> _TASK PROMPT_
Below are lines of data, and only some are wanted. Please repeat exactly those from the line that has "Y52A and A33S" through the line that has "P101S and G107Q".

MATERIAL PROVIDED below:

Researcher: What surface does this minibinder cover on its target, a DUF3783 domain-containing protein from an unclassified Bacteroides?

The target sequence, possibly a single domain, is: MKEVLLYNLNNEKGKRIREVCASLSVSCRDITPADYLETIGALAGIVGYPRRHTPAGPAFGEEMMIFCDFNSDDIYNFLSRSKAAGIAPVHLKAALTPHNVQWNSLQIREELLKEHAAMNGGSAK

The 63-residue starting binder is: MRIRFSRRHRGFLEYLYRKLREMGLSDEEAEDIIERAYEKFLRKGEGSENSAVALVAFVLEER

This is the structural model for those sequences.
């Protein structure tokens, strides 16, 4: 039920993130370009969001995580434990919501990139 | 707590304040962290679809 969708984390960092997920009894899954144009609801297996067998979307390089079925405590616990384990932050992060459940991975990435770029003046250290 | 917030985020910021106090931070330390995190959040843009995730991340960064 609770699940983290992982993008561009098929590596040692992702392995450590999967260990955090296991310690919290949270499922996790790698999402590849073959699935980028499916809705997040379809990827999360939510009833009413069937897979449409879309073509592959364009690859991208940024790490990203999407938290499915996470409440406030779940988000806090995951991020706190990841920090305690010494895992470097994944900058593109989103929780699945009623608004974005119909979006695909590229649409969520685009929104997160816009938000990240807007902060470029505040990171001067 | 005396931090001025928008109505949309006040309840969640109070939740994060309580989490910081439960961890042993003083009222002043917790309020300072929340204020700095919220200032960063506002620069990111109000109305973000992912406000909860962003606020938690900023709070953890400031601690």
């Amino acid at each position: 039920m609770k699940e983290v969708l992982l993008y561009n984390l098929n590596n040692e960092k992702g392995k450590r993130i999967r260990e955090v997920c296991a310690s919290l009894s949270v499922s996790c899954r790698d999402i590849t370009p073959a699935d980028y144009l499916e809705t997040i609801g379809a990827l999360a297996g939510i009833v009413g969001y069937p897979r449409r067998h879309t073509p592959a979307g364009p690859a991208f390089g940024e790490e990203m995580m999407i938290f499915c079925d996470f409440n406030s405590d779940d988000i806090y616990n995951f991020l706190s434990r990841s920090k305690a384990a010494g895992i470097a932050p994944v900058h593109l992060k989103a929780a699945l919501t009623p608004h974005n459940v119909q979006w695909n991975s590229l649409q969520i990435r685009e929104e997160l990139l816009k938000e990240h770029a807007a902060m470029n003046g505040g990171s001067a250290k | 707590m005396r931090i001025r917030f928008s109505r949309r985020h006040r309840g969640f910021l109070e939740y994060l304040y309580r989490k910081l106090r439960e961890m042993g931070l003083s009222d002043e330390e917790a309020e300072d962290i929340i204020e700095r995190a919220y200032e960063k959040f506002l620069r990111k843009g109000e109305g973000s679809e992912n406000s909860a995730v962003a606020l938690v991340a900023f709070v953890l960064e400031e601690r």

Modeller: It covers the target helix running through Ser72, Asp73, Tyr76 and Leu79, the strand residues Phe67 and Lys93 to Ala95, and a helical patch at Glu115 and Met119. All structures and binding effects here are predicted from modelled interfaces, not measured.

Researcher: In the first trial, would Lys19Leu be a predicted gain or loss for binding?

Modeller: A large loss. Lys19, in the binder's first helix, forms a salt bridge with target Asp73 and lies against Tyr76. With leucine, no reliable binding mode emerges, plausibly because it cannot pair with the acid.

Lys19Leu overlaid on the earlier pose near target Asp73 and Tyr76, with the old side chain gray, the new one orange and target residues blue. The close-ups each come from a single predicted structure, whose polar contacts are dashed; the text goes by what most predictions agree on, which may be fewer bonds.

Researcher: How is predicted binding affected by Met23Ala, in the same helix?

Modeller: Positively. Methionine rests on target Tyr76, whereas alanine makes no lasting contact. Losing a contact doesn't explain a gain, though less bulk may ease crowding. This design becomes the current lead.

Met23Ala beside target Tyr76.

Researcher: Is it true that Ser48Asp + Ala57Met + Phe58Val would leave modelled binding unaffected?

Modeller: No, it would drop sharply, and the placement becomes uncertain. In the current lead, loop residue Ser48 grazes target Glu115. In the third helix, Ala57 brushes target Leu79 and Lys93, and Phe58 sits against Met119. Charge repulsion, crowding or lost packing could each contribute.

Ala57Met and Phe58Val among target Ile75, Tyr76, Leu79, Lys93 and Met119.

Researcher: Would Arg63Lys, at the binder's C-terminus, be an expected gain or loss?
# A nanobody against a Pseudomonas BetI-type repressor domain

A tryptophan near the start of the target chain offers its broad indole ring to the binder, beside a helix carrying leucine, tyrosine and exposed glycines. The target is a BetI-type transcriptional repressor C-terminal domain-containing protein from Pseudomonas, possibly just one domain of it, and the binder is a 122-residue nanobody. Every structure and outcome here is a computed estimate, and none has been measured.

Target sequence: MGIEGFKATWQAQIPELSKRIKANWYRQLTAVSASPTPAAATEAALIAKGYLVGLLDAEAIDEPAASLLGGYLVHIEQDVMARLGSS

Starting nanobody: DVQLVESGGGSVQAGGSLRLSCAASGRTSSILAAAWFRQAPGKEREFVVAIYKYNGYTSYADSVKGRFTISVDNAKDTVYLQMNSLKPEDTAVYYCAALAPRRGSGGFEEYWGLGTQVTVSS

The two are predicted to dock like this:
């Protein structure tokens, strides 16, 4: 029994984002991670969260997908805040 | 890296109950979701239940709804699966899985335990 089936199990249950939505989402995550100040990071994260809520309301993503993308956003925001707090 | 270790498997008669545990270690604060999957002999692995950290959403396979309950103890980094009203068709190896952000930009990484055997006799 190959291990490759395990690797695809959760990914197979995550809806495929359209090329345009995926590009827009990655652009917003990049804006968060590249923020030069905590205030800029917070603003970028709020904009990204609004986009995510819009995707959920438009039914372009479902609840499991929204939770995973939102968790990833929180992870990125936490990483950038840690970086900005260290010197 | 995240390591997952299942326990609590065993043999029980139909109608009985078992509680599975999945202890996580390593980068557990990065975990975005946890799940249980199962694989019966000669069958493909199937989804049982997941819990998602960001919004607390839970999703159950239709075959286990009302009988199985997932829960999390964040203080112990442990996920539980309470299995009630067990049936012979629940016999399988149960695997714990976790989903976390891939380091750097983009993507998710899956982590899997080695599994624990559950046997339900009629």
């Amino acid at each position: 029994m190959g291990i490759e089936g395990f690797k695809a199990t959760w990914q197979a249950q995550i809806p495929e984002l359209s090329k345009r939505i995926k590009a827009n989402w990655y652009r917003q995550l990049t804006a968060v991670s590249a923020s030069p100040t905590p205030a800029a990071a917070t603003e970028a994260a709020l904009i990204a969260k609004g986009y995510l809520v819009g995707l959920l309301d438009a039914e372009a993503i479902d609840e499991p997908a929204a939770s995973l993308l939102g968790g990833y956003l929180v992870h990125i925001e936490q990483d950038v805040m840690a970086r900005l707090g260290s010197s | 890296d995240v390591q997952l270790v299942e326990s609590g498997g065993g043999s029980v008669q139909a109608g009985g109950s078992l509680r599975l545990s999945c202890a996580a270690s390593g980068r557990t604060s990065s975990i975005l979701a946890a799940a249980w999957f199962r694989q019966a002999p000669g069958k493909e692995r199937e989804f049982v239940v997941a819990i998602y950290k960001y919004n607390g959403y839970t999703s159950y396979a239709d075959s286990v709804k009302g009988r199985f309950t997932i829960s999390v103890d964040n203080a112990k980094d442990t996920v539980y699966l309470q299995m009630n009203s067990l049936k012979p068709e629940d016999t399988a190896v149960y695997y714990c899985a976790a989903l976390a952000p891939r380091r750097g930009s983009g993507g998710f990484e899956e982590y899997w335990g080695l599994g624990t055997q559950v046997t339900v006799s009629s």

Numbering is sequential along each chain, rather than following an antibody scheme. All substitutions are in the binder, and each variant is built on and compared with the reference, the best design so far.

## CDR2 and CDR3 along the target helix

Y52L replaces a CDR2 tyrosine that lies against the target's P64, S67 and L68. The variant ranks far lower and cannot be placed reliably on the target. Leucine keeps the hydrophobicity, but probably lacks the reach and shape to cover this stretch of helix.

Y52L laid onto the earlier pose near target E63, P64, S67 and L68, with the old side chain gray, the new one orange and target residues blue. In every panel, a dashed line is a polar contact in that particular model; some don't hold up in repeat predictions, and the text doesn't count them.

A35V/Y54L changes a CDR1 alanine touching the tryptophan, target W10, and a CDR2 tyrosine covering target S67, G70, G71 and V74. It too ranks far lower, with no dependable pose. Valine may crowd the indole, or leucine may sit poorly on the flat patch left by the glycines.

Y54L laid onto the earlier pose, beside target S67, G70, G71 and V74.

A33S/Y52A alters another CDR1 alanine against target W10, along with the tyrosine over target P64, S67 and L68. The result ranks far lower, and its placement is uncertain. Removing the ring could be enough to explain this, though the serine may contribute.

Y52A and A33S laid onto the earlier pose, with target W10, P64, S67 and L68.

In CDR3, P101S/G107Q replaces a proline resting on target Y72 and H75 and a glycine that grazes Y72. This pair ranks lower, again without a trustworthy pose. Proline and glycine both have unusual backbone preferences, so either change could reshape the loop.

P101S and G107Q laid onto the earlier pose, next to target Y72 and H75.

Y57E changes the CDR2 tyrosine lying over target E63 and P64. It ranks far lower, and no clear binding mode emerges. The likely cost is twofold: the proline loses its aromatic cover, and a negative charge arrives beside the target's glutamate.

End of MATERIAL PROVIDED.

> _ANSWER TO THIS PROBLEM_
Y52A and A33S laid onto the earlier pose, with target W10, P64, S67 and L68.

In CDR3, P101S/G107Q replaces a proline resting on target Y72 and H75 and a glycine that grazes Y72. This pair ranks lower, again without a trustworthy pose. Proline and glycine both have unusual backbone preferences, so either change could reshape the loop.

P101S and G107Q laid onto the earlier pose, next to target Y72 and H75.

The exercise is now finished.